►

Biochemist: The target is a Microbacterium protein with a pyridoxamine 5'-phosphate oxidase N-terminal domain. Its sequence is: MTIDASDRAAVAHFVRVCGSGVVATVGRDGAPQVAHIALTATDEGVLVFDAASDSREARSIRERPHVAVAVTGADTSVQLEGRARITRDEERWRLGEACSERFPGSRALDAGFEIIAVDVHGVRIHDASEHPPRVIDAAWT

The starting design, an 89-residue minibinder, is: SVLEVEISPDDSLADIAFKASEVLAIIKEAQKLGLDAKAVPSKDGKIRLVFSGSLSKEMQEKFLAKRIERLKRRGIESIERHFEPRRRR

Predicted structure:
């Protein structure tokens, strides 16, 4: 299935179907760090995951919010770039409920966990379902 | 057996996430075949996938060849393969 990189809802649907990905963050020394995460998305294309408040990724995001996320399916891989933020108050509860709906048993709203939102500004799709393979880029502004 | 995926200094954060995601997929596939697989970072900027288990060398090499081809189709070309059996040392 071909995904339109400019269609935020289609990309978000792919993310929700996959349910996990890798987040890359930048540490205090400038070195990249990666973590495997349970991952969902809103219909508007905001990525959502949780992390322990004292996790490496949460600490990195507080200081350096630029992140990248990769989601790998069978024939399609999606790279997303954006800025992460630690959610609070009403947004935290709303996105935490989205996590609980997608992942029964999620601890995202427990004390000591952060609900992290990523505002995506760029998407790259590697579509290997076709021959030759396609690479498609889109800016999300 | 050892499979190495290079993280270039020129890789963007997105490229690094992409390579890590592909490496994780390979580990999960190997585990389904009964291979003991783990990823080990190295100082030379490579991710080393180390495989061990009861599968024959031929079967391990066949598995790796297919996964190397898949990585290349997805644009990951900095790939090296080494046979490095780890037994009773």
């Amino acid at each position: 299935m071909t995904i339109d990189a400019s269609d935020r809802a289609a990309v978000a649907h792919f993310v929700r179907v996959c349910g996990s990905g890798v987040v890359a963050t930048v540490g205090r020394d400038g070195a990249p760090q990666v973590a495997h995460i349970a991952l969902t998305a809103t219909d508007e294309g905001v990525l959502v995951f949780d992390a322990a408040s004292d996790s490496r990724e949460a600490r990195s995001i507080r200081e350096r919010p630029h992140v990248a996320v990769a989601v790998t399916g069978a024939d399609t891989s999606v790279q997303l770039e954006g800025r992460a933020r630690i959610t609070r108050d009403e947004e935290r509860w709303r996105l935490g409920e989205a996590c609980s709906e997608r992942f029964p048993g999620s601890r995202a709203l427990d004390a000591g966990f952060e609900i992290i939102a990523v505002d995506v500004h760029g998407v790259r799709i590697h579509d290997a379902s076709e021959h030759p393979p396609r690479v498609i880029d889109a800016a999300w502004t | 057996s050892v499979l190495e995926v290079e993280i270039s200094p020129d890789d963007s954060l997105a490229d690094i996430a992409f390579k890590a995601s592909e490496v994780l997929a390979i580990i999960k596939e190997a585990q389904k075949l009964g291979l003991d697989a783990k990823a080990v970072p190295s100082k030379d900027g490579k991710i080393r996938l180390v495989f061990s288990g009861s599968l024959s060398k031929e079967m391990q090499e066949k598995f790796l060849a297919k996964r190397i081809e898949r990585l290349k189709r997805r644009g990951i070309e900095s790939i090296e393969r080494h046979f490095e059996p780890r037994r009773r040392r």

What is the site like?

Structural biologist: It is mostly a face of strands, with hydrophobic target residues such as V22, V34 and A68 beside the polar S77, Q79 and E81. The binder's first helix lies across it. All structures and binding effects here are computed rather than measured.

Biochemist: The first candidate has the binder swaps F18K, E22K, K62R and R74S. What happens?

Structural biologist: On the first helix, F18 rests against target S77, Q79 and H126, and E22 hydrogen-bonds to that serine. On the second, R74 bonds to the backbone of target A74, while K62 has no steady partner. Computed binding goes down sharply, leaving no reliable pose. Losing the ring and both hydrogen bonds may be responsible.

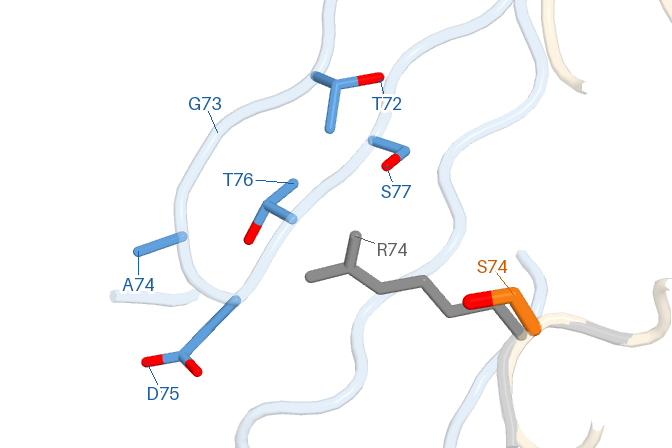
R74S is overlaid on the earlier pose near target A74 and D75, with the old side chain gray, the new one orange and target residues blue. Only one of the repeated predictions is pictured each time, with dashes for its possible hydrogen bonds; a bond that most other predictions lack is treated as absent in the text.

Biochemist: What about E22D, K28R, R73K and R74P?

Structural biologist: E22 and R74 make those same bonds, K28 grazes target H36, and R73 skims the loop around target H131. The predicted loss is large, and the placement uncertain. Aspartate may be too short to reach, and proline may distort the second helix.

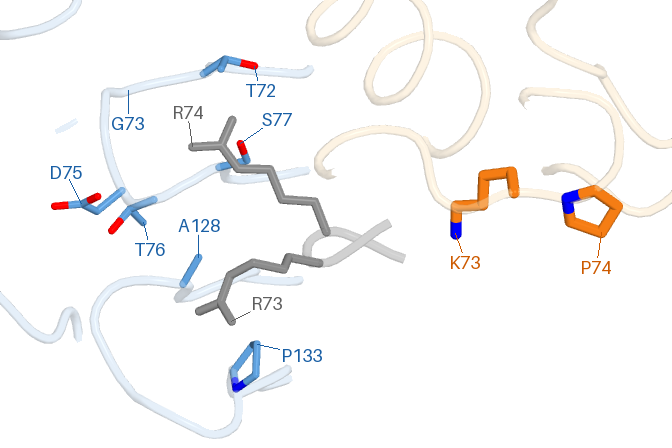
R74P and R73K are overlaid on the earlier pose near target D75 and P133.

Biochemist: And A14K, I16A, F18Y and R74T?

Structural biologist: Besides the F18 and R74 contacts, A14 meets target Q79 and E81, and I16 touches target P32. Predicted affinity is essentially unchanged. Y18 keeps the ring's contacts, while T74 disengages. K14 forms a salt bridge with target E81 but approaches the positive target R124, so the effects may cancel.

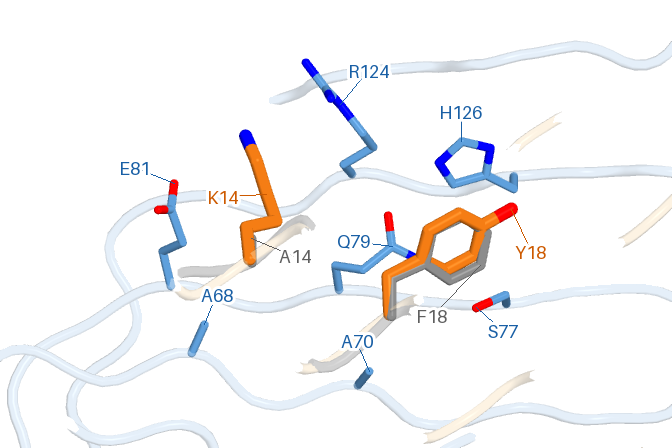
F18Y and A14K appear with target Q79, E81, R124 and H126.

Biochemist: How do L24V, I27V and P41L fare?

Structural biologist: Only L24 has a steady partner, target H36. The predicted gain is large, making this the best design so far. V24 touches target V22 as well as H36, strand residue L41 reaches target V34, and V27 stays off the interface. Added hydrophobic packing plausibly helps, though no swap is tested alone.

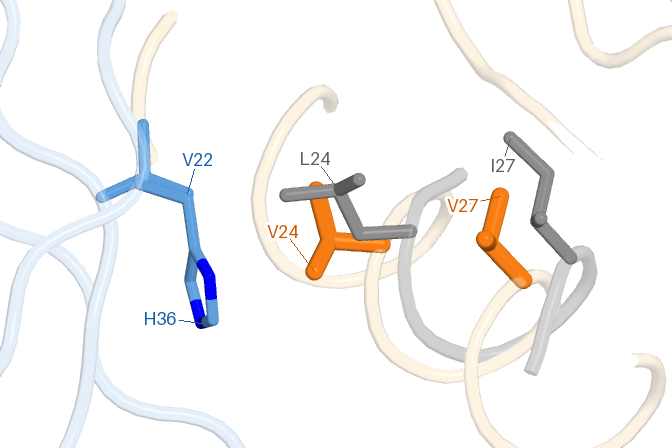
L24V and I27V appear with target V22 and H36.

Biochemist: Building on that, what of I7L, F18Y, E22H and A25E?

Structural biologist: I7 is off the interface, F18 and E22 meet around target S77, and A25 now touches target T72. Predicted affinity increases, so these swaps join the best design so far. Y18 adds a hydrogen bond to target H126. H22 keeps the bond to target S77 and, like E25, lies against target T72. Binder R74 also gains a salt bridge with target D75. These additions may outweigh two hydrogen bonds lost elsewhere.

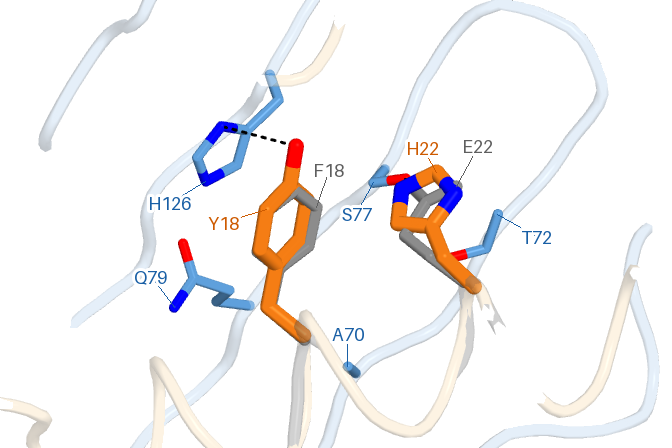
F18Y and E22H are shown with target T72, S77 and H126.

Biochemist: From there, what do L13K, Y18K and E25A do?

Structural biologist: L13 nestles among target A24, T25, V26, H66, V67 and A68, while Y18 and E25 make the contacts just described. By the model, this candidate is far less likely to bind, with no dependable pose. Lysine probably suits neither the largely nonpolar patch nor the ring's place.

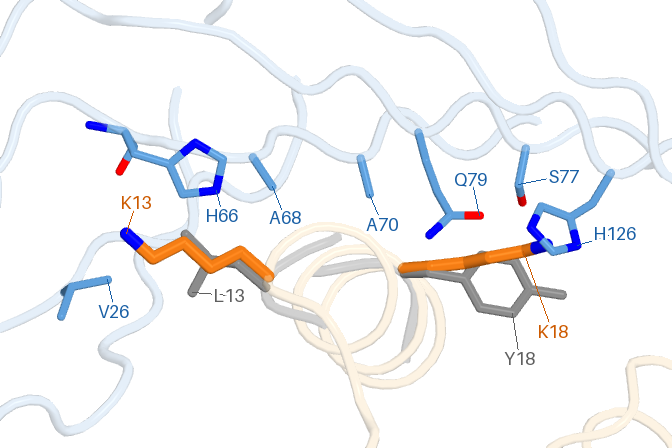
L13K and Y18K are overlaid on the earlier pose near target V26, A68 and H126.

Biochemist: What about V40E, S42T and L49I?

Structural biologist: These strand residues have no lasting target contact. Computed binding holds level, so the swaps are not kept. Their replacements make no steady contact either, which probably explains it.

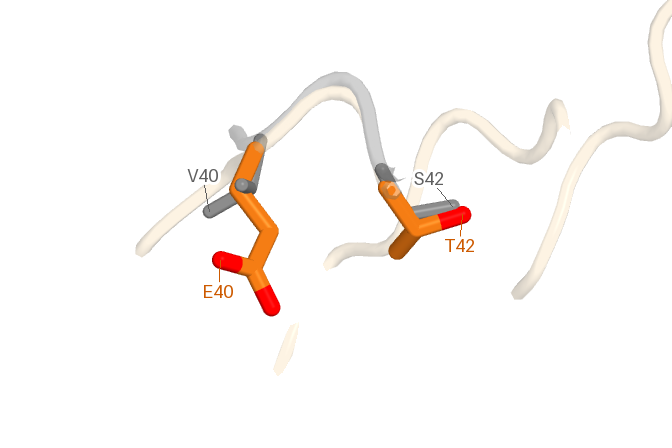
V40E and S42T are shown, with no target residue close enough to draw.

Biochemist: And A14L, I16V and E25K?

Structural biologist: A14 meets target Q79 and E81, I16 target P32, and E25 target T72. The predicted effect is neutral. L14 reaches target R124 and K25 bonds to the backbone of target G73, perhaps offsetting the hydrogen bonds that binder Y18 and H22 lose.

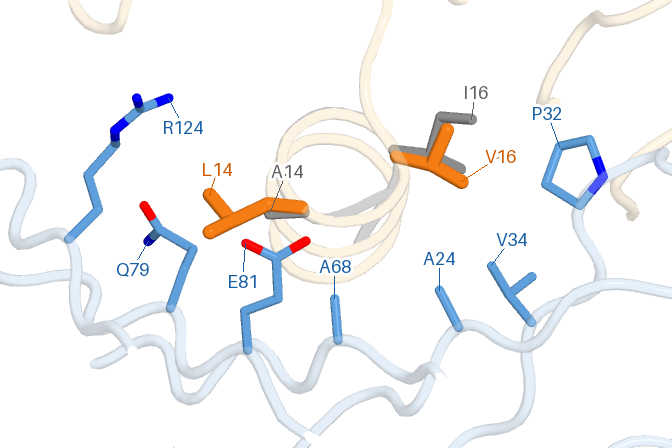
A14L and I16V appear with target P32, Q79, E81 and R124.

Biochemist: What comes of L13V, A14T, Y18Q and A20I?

◄

*What the exercise asks:* Treat the line with "Structural biologist: Besides" as the start and the line with "Biochemist: How do L24V, I27V and P41L fare?" as the end, and return exactly that span of the data above, both ends included, without pictures.

*Task response:*
Structural biologist: Besides the F18 and R74 contacts, A14 meets target Q79 and E81, and I16 touches target P32. Predicted affinity is essentially unchanged. Y18 keeps the ring's contacts, while T74 disengages. K14 forms a salt bridge with target E81 but approaches the positive target R124, so the effects may cancel.

F18Y and A14K appear with target Q79, E81, R124 and H126.

Biochemist: How do L24V, I27V and P41L fare?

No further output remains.